И все же мы не вправе утверждать, что истории состоят из речи. На мой взгляд, они не могут состоять из средства, которое используется для их передачи. Сразу выскажу свою точку зрения: я полагаю, что истории состоят из событий. Фундаментальные частицы истории — это самые маленькие события, какие только можно найти. Настолько маленькие, что их фактически можно считать абстрактными. Масштаб, в котором мы живем, масштаб нашего тела и обыденного, повседневного сознания, находится примерно посередине между космическим масштабом и квантовым уровнем, и одна из характеристик этого среднего масштаба — индивидуальные различия. Каждый человек, каждое лицо, каждая история обладают собственной индивидуальностью и отличаются от всех остальных. Конечно, некоторые книги очень похожи друг на друга, но если нам, к примеру, попадется какой-нибудь роман, полностью идентичный другому, то мы назовем это плагиатом. Но если мы перейдем на уровень микромира, то увидим, что в этом новом масштабе все объекты одинаковы. Все они абстракты, нейтральны, лишены каких-либо оттенков или эмоциональной окраски, — примерно как параллелограмм или математическое уравнение. Некие абстрактные частицы повествования.
На одной из таких маленьких абстрактных частиц я и хочу сегодня сосредоточиться. И это будет… коротенькая история о выливании какой-либо жидкости из сосуда.

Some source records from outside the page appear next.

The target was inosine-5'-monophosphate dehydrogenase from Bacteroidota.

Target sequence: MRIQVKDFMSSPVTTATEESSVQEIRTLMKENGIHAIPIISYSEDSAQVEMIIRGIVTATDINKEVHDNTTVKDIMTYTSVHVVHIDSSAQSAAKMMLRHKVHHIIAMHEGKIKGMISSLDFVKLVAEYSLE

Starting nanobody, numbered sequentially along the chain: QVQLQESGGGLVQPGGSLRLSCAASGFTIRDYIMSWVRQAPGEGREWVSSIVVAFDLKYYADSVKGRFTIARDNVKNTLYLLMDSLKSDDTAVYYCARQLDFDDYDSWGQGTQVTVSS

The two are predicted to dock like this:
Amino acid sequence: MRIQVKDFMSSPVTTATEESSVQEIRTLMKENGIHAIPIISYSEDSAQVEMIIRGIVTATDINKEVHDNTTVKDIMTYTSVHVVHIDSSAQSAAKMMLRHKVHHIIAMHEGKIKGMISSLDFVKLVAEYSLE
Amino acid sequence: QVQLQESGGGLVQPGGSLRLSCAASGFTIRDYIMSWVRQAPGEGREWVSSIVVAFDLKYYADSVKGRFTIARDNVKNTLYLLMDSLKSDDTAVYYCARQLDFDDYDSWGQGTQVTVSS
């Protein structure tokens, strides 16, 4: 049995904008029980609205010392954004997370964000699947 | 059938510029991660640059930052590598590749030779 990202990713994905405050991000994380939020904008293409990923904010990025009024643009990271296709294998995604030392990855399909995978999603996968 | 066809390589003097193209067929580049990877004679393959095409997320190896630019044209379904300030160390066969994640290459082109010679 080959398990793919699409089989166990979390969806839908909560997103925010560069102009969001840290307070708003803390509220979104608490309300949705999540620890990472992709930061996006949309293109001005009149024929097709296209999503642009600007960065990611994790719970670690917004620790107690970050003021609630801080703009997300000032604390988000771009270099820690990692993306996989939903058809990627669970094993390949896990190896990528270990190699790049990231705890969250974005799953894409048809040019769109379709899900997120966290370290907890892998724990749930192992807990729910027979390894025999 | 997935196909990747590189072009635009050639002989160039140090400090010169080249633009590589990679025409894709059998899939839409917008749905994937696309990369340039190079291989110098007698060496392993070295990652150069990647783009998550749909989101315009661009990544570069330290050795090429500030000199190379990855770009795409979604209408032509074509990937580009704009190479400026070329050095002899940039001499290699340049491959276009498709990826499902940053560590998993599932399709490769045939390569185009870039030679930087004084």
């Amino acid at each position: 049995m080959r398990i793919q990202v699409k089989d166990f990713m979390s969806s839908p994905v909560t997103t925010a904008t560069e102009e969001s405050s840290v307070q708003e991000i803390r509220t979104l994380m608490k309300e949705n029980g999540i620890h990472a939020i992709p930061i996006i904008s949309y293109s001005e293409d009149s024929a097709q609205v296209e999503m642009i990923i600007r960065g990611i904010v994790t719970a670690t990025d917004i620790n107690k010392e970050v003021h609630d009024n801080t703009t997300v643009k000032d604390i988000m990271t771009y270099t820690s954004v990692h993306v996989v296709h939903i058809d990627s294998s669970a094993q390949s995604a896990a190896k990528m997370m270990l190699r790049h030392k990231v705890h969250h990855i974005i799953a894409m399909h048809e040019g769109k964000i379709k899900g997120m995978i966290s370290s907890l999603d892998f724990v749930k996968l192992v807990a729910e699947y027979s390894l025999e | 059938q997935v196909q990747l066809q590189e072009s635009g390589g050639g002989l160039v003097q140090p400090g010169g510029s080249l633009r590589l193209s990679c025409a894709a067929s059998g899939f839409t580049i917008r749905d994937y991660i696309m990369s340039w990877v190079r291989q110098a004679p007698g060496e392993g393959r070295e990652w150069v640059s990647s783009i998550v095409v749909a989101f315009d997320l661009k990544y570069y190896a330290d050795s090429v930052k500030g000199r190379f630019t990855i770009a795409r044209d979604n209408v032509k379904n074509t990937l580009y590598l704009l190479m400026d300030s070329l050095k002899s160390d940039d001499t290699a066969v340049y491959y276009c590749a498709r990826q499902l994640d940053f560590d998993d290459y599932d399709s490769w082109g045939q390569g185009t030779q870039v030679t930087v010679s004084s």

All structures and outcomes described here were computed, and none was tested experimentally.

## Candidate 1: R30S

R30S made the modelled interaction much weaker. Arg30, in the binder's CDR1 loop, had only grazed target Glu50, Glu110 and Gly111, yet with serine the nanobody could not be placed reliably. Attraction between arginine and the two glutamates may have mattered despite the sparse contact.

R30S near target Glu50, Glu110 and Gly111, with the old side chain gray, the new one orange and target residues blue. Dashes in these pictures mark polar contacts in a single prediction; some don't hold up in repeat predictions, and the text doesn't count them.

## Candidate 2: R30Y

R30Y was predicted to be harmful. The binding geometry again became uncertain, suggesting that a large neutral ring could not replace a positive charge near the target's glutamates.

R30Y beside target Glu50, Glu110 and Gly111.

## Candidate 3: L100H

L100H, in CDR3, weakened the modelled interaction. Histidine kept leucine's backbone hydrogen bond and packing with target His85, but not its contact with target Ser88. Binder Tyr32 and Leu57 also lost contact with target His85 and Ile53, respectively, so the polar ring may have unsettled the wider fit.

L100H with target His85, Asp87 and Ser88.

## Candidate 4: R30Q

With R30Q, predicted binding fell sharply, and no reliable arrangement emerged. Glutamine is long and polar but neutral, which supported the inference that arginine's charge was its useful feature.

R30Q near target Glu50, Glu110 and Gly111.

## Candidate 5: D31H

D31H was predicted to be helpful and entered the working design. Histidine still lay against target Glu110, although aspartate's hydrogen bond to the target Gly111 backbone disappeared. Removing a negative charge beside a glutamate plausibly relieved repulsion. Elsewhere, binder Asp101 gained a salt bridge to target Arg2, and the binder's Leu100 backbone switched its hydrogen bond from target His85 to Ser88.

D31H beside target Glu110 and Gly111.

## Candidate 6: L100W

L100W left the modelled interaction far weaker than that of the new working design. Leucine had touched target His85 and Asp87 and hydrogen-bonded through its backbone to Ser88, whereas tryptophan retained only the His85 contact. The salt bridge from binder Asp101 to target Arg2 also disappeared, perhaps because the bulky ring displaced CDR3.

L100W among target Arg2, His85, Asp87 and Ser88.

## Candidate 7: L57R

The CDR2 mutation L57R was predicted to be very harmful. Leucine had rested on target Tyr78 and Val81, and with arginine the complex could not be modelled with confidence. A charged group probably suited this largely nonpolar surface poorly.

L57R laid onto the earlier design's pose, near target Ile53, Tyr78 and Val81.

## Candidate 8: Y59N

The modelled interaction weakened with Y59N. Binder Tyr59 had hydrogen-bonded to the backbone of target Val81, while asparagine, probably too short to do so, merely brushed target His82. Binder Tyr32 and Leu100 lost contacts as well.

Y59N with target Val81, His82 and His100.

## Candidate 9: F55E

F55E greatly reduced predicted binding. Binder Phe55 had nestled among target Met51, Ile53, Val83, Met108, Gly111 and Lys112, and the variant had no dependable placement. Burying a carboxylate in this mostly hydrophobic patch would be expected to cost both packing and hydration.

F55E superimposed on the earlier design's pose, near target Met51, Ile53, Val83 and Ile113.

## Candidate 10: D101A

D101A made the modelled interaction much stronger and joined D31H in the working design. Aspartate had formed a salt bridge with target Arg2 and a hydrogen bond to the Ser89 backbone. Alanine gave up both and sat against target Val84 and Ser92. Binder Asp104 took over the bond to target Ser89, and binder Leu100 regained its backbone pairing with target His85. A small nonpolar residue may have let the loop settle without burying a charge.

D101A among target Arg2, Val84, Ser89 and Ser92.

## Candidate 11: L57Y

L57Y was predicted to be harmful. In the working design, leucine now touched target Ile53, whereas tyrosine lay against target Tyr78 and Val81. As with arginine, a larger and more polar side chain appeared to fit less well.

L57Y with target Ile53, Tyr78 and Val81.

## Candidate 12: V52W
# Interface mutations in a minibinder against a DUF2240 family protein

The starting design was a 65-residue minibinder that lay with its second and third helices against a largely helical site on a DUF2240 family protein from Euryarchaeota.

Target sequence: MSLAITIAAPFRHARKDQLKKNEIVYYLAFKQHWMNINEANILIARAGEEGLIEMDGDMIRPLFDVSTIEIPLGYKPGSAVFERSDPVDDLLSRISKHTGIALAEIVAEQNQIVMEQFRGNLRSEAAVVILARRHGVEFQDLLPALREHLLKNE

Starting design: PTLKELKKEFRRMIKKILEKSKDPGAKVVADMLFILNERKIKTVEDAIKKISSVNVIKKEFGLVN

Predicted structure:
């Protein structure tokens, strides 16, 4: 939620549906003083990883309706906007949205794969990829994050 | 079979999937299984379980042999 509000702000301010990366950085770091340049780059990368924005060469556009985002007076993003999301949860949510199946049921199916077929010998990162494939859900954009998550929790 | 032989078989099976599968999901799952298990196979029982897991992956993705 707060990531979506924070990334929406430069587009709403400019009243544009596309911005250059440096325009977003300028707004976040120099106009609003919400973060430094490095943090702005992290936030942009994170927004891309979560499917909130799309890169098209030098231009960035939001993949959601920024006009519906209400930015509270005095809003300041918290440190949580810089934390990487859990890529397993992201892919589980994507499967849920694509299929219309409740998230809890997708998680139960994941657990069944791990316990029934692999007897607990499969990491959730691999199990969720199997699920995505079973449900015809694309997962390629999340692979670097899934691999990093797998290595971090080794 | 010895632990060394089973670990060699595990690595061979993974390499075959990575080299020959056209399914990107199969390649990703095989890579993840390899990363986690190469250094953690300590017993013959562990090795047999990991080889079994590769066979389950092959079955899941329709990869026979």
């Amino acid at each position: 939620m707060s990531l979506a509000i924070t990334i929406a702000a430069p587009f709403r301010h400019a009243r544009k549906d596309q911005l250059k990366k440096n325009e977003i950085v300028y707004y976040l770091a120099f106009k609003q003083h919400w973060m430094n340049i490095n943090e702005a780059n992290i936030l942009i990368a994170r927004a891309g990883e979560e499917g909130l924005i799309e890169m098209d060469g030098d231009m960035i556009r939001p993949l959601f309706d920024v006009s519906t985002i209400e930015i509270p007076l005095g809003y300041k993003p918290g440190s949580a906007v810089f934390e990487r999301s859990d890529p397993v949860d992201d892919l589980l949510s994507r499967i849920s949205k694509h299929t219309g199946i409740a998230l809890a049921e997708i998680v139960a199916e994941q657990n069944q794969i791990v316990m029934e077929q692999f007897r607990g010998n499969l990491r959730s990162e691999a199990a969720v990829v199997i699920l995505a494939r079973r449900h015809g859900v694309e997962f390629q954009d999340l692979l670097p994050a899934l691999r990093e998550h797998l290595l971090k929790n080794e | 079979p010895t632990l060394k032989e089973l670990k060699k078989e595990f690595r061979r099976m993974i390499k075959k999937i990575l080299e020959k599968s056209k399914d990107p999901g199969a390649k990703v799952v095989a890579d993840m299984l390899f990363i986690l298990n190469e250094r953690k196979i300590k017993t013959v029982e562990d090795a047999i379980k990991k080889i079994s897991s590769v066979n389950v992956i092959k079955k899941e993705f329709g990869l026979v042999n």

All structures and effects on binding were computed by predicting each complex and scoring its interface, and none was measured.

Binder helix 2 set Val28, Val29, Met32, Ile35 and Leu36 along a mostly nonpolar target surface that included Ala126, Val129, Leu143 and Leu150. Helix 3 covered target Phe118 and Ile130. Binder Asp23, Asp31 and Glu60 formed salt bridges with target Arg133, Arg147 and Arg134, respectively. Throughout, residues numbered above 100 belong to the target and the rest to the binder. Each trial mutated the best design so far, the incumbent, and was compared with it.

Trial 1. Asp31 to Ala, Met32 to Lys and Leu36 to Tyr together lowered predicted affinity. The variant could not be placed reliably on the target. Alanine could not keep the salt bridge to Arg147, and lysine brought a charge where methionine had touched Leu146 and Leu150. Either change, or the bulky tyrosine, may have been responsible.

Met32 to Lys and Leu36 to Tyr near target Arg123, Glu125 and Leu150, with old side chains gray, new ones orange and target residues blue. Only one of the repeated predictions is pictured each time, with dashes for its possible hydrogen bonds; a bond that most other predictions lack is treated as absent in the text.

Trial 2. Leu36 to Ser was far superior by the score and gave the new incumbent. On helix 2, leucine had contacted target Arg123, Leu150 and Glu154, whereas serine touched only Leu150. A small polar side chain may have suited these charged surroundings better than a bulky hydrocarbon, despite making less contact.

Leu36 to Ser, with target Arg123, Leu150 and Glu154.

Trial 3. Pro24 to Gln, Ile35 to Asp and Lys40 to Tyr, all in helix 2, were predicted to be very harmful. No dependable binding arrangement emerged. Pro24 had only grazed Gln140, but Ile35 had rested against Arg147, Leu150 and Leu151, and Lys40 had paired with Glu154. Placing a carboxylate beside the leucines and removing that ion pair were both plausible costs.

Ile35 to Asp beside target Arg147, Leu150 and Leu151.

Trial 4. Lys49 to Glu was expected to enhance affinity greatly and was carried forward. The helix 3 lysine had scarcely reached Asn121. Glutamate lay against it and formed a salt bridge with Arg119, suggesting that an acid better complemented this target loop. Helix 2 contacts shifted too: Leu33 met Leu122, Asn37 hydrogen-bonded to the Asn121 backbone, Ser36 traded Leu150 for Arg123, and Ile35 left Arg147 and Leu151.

Только и всего. У нас есть жидкость, и мы ее куда-то выливаем.
Одна из причин, по которым меня так интересуют эти фундаментальные частицы, в том, что они помогают объяснить нечто такое, что без них остается непонятным. А именно: в наш мозг ежесекундно поступает огромное количество информации, особенно через глаза, но, несмотря на это, мы без труда и практически бессознательно извлекаем из повествования самую его суть. Каждый квадратный миллиметр нашего поля зрения чем-то занят. Иными словами, через глаза в нас непрерывно вливается ниагарский водопад информации, но мы почему-то не тонем.
Ян Вермеер, «Молочница»
А не тонем мы потому, что наше бессознательное непрерывно сортирует и интерпретирует всю эту информацию. И проделывает это так ловко, что мы даже не замечаем, как это происходит: нам кажется, будто вся информация сортируется сама по себе. В сущности, мы находимся в положении какого-нибудь немыслимого богатого монарха-самодержца, наподобие Людовика XIV, за которого все повседневные дела выполняют тысячи слуг, обязанность которых — справляться идеально со своей работой и оставаться невидимыми. Каждого из нас днем и ночью обслуживает грандиозный штат дворецких, лакеев, экономок, кухарок, садовников, секретарей и делопроизводителей. Они раскладывают для нас по полочкам всю поступающую информацию, отделяя важное от неважного во всей непрерывно меняющейся череде форм и красок, которые проходят у нас перед глазами. Благодаря им мы понимаем суть происходящего, даже не замечая всей этой напряженной бессознательной деятельности. И среди прочего они соотносят различные элементы всей этой мешанины с фундаментальными частицами нарратива — чтобы мы, например, взглянули на картинку и сразу поняли: «Ага! Тут кто-то поливает цветы».